In the midst of numerous speaking engagements, Lee shared his story with Bay Area youth, stressing the importance of engaging with the Asian American community. He also drafted an autobiography entitled Freedom without Justice, which was completed after his death by University of California at Davis professor Richard S. Kim.

Chol Soo Lee died on December 3, 2014, in San Francisco from complications of a gastric disorder. He was 62 years old.

==Legacy==
The 1989 film True Believer is loosely based on Lee's retrial and acquittal, and the character of Shu Kai Kim in the film (played by Yuji Okumoto) is based on Lee, the character of Eddie Dodd in the film (played by James Woods) is based on Tony Serra.

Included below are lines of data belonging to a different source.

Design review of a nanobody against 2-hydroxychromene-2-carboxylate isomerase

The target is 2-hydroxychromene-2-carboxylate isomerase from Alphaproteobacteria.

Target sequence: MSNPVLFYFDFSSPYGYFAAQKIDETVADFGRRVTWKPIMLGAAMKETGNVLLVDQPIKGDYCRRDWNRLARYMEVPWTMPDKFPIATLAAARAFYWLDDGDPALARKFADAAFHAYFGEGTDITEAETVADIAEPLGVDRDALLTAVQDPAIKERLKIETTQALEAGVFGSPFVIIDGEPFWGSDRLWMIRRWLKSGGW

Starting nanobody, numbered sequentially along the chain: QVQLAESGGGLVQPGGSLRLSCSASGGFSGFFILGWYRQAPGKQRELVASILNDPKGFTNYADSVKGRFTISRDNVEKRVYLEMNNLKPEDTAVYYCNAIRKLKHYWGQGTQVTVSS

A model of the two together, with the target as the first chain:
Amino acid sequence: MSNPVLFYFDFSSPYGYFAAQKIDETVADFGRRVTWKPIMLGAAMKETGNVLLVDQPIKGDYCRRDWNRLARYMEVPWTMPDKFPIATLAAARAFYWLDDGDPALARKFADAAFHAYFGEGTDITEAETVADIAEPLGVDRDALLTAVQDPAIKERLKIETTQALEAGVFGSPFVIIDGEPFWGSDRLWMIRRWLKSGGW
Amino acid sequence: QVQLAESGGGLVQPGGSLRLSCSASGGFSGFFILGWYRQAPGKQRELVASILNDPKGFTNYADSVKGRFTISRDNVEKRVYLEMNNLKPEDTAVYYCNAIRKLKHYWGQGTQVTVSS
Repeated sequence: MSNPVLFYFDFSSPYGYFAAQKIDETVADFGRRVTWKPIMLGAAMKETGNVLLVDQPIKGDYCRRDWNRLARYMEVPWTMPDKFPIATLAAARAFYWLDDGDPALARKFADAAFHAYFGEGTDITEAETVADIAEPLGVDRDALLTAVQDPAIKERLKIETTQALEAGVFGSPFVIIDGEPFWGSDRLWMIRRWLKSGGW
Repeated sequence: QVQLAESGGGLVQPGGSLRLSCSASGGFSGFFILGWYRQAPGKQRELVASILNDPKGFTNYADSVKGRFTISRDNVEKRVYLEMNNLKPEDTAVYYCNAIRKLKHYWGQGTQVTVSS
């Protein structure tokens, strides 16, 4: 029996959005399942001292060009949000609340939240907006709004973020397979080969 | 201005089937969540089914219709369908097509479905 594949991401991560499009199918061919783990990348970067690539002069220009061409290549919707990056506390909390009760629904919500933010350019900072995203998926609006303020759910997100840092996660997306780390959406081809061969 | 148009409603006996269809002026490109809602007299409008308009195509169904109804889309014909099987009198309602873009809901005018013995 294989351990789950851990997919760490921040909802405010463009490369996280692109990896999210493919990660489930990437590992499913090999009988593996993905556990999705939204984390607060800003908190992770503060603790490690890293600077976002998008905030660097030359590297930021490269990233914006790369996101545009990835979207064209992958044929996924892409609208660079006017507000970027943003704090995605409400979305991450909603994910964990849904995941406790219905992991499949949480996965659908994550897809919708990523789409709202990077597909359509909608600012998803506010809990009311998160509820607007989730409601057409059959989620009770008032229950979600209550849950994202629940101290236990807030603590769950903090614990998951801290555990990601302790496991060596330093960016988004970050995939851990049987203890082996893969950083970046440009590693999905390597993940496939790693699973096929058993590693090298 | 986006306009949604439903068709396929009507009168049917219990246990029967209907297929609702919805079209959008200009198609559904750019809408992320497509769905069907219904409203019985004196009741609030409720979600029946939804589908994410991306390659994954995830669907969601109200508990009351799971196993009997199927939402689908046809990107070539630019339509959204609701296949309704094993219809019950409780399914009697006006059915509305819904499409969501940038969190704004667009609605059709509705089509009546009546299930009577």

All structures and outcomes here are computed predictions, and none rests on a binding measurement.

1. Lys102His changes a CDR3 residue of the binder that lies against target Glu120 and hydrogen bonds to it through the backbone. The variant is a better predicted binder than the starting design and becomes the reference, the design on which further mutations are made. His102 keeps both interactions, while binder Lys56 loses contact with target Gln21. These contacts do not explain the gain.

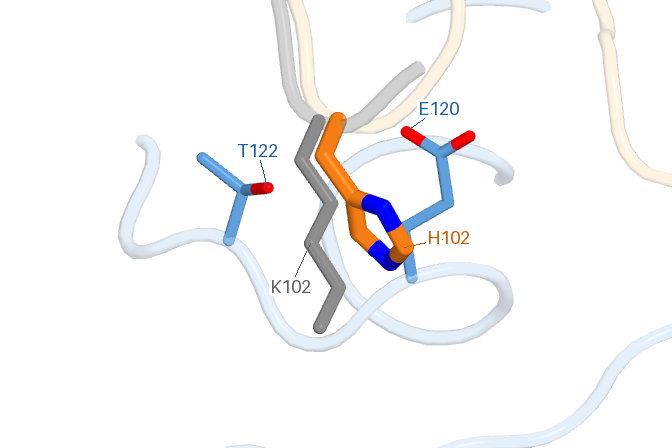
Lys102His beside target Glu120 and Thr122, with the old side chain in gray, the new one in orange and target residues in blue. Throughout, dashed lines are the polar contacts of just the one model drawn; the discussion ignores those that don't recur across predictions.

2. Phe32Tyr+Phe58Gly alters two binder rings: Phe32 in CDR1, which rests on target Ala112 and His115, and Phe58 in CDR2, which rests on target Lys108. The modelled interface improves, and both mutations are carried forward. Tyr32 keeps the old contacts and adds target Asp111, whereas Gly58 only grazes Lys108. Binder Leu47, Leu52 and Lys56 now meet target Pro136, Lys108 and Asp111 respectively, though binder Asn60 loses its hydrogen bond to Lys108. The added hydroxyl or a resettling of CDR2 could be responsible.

Jeff Adachi joined Lee's defense committee while Adachi was attending college and credits the case with sparking his eventual pursuit of a career in law.

Free Chol Soo Lee, a documentary, was screened in January 2022 as part of the Sundance Film Festival. The film was directed and produced by Julie Ha and Eugene Yi, and produced by Oscar-Nominated producer Su Kim. Producer Su Kim received the 2022 Sundance Institute/Amazon Studios Producers Award for Nonfiction Features for her work on the documentary. It was selected by The Better Angels Society as the runner-up for the 2021 Library of Congress Lavine/Ken Burns Prize for Film. It won Outstanding Historical Documentary at the 45th Annual News and Documentary Emmy Awards in 2024.